China’s tax authority announced on Nov 9 that it is putting forward a more aggressive tax reduction plan, focusing on value-added tax and individual income tax reform to stabilize investment and kickstart private enterprises.
“We will propose a larger-scale tax cut and a fee reduction policy as soon as possible,” says Wang Jun, director of the State Taxation Administration, in an interview with China Daily.
Wang adds that the plan will be straightforward and is an effort to benefit a broader group of individuals and businesses. Once introduced, the policy will further cut corporate tax bills, especially for tech startups and small and micro enterprises.
“In the meantime, we will work with other government departments to improve the specific individual income reduction plan after seeking public opinion,” Wang says.
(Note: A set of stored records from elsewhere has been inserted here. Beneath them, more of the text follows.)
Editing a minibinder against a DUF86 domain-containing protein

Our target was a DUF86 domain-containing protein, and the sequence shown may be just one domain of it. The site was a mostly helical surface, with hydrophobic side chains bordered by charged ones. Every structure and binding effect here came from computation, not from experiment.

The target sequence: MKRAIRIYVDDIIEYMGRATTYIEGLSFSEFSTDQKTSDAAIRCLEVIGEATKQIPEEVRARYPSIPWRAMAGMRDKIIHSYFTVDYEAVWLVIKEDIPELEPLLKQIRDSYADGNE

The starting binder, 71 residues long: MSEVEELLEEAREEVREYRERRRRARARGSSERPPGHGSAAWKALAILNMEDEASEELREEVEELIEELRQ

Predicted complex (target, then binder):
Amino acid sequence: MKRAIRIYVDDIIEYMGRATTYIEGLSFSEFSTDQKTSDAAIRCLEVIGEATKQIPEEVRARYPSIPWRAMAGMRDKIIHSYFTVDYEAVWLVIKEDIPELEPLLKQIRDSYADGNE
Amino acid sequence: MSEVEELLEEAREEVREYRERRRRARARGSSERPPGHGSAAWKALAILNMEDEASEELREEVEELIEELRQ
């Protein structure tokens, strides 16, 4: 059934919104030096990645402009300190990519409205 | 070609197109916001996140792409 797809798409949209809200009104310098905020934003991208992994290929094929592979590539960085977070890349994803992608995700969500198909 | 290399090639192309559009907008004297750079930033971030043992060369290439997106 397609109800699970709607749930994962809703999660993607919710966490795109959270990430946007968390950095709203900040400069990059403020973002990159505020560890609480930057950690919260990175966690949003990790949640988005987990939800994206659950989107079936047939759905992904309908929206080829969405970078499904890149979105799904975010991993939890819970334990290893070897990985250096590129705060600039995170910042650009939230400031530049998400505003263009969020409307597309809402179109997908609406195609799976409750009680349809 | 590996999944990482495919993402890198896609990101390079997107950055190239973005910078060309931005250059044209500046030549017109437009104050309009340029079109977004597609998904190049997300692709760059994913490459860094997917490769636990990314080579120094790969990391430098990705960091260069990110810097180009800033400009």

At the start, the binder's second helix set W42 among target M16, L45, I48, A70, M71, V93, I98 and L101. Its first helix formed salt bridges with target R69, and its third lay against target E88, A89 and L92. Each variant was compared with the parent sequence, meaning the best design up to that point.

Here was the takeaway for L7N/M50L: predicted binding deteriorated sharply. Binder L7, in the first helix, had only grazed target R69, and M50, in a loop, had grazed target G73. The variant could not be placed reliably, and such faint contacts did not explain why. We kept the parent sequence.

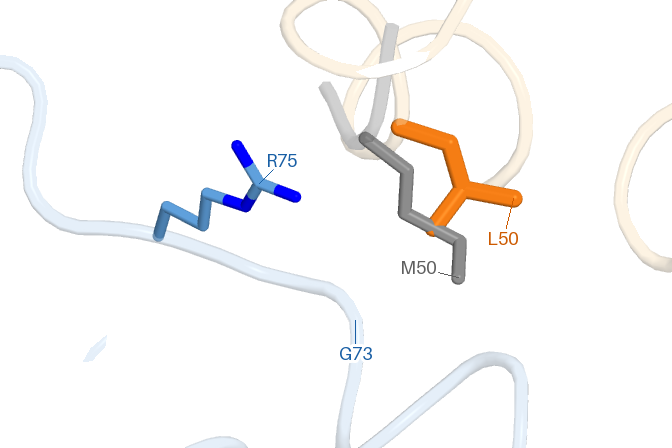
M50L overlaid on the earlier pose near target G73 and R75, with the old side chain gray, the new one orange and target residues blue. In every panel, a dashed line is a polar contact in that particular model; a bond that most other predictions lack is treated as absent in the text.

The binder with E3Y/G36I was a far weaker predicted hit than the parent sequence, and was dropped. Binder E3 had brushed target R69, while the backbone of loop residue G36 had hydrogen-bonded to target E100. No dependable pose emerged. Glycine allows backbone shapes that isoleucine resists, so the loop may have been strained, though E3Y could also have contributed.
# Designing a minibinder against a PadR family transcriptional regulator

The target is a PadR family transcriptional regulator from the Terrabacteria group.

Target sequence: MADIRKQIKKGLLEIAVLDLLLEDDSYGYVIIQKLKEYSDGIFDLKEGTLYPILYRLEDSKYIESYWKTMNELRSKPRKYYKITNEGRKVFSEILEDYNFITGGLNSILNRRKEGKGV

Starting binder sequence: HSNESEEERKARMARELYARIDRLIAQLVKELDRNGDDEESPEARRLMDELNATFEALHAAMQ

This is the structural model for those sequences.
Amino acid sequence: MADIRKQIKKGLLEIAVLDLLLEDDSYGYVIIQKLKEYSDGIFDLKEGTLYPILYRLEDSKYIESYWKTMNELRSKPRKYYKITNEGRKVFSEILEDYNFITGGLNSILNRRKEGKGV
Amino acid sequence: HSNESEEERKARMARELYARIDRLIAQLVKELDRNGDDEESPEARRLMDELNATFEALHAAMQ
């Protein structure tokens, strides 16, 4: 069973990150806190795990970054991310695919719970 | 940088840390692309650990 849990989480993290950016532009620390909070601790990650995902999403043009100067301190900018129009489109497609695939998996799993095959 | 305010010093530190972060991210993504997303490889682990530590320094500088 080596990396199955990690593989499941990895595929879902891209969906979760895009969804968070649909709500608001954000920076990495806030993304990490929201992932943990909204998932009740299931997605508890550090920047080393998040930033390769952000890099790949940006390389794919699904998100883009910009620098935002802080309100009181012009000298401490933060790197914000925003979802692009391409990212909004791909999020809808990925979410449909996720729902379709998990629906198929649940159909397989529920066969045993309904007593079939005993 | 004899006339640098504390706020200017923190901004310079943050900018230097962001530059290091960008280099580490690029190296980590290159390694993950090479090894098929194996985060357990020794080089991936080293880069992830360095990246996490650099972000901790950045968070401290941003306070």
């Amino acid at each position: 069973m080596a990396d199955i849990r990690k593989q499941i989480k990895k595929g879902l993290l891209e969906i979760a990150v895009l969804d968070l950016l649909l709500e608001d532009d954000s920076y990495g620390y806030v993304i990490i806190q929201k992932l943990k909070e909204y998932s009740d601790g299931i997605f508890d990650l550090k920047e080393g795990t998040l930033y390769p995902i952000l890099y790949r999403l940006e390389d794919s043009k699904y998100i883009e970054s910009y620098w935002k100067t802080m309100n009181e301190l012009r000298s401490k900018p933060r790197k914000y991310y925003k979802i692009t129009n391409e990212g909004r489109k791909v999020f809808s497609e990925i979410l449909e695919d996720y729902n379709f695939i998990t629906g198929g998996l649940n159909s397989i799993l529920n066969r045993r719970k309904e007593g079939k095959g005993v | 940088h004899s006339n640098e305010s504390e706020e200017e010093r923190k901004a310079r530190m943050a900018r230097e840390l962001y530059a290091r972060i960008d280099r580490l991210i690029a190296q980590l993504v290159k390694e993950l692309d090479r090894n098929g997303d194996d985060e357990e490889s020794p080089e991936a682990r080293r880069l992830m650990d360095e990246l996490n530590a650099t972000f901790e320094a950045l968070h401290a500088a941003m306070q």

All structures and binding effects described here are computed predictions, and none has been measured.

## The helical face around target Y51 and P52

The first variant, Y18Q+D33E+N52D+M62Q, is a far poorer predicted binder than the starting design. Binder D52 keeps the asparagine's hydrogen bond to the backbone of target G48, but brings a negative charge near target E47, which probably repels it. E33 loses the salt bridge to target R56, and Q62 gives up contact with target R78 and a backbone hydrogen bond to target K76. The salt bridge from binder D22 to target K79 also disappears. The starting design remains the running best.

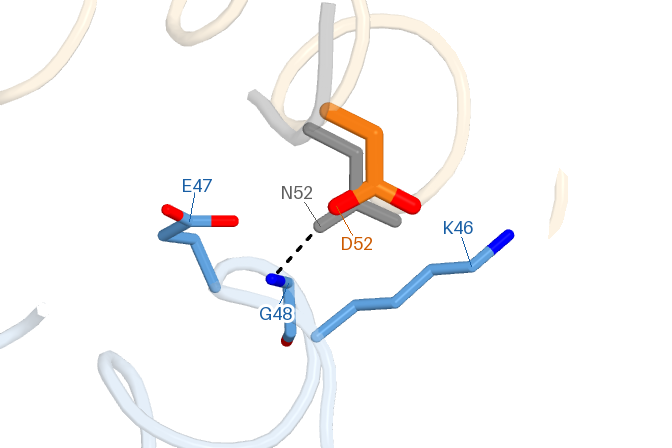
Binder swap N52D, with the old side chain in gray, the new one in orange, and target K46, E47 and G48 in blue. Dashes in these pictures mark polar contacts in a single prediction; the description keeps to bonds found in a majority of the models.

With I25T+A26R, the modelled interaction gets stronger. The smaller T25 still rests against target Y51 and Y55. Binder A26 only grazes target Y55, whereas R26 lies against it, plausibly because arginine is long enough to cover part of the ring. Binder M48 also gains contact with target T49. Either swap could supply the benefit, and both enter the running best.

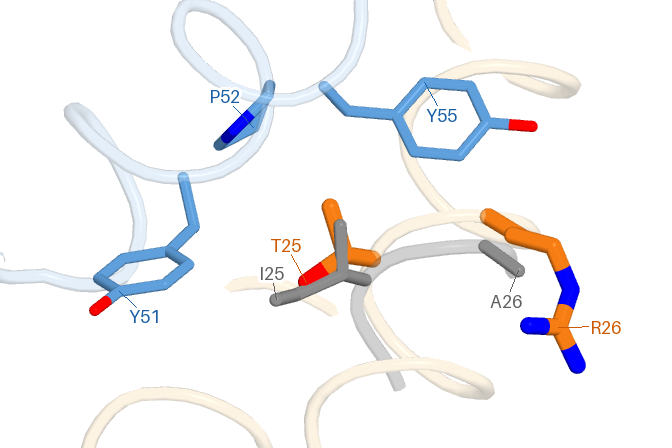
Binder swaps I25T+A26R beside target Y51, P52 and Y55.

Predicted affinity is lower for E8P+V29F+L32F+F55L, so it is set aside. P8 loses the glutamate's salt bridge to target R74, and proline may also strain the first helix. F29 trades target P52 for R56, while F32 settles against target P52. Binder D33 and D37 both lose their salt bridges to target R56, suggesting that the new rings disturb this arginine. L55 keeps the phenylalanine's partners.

With the effects of the tax cuts predicted to set in during the remaining two months of the year, the total tax reduction amount is forecast to exceed 1.3 trillion yuan ($187 billion; 165.4 billion euros; £145 billion). This is expected to lead to a continued slowdown of tax income growth at a rate similar to annual GDP growth, he says.
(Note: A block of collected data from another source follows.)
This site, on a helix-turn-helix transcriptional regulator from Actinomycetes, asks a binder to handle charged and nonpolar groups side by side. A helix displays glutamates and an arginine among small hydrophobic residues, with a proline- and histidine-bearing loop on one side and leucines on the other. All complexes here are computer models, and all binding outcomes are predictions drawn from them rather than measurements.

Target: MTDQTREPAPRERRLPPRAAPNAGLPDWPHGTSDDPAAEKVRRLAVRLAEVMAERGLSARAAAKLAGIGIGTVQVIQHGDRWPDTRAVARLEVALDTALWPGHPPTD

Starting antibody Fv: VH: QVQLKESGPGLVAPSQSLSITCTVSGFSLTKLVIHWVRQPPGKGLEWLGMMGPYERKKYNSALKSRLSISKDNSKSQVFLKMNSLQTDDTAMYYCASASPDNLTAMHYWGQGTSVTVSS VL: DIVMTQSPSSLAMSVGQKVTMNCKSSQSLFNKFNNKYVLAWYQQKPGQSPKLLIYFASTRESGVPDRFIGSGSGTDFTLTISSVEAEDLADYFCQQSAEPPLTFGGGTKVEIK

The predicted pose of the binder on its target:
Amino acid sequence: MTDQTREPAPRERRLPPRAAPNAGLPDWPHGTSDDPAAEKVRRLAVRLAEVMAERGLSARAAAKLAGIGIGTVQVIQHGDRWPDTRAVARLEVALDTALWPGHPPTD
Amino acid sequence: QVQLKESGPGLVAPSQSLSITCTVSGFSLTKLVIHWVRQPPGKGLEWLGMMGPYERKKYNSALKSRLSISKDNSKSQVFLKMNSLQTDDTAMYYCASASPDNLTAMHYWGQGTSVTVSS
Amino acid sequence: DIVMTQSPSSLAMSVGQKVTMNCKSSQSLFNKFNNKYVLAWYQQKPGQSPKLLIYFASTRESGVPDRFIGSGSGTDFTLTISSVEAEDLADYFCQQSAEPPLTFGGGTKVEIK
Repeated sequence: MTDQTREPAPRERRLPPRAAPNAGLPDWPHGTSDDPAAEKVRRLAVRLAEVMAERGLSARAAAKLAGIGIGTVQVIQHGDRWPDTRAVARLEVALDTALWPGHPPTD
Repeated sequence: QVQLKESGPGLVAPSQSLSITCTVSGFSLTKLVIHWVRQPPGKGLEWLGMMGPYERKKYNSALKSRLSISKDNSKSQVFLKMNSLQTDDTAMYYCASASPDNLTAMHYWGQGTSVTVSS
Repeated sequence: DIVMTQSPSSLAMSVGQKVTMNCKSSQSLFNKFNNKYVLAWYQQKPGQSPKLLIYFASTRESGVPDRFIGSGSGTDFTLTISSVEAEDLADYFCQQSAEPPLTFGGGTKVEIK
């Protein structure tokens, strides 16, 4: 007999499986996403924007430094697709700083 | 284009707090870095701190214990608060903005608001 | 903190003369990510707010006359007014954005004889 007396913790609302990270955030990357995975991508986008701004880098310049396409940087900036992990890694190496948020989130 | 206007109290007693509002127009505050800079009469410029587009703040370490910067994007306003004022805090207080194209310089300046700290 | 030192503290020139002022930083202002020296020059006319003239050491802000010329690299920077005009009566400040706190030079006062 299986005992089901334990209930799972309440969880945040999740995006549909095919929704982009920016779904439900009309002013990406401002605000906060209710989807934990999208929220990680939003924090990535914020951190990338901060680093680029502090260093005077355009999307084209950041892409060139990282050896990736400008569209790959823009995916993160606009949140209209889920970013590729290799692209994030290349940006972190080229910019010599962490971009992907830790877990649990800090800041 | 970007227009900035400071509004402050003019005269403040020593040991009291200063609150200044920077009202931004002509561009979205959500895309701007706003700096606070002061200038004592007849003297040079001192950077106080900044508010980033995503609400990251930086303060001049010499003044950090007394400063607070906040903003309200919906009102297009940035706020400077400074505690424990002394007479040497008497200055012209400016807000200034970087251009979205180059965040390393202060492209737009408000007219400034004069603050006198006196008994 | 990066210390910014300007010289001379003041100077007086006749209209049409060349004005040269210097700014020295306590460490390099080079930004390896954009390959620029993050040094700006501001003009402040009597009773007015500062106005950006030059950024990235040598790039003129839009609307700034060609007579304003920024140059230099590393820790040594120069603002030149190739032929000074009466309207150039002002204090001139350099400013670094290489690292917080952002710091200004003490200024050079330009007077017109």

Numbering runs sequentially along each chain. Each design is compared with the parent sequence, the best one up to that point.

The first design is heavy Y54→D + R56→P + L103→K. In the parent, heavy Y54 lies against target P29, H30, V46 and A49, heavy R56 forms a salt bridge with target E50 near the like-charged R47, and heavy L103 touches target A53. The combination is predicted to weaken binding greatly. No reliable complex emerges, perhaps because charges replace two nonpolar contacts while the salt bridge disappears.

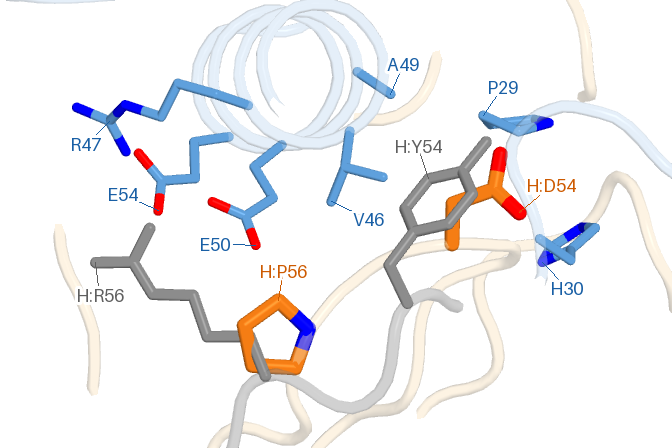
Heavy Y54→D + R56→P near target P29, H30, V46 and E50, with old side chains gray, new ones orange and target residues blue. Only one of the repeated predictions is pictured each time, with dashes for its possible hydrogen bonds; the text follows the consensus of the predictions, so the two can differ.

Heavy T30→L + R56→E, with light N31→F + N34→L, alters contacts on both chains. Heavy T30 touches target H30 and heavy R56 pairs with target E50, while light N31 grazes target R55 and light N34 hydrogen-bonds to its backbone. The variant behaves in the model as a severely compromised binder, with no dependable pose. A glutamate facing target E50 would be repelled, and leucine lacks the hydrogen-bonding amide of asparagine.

Wang says such a proactive fiscal policy will continue into next year, since downward economic pressure on the world’s second-largest economy could rise. Overall tax cuts in 2019 are expected to remain steady and be no lower than this year.
Bai Jingming, vice-president of the Chinese Academy of Fiscal Sciences, says the next step for value-added tax reform is clear, and that is to further reduce VAT brackets from three to two.
“It will be introduced in the very near future,” Bai says.
He predicts that the upcoming tax cut effects from this measure could be even stronger than the results achieved so far this year.
“The taxation administration plans to elicit suggestions on lowering the corporation social security premium rate to ensure a real benefit to their operating costs,” Wang says.
For private companies facing financing difficulties, further tax policies could be introduced to ease their burden and some tax payments could be delayed.
In terms of supporting financial institutions that lend to small and micro enterprises, taxes on bank interest income and financing guarantee income will be waived, he adds.
According to Wang, beneficial policies resulted in a total tax cut of 143.7 billion yuan for small and micro enterprises in the first three quarters of this year, up by 41.3 percent year-on-year. For 732 large private companies, under the SAT statistics system, tax cuts reached 71.4 billion yuan, up by 19.3 percent year-on-year.
Through the VAT reform, about 238.6 billion yuan in taxes had been reduced by the end of September, according to data released by the administration.
The tax cut policies mean the country’s fiscal revenue growth is likely to slow further in the fourth quarter and next year, says Wen Zongyu, director of the Finance Ministry’s Research Institute for Fiscal Science.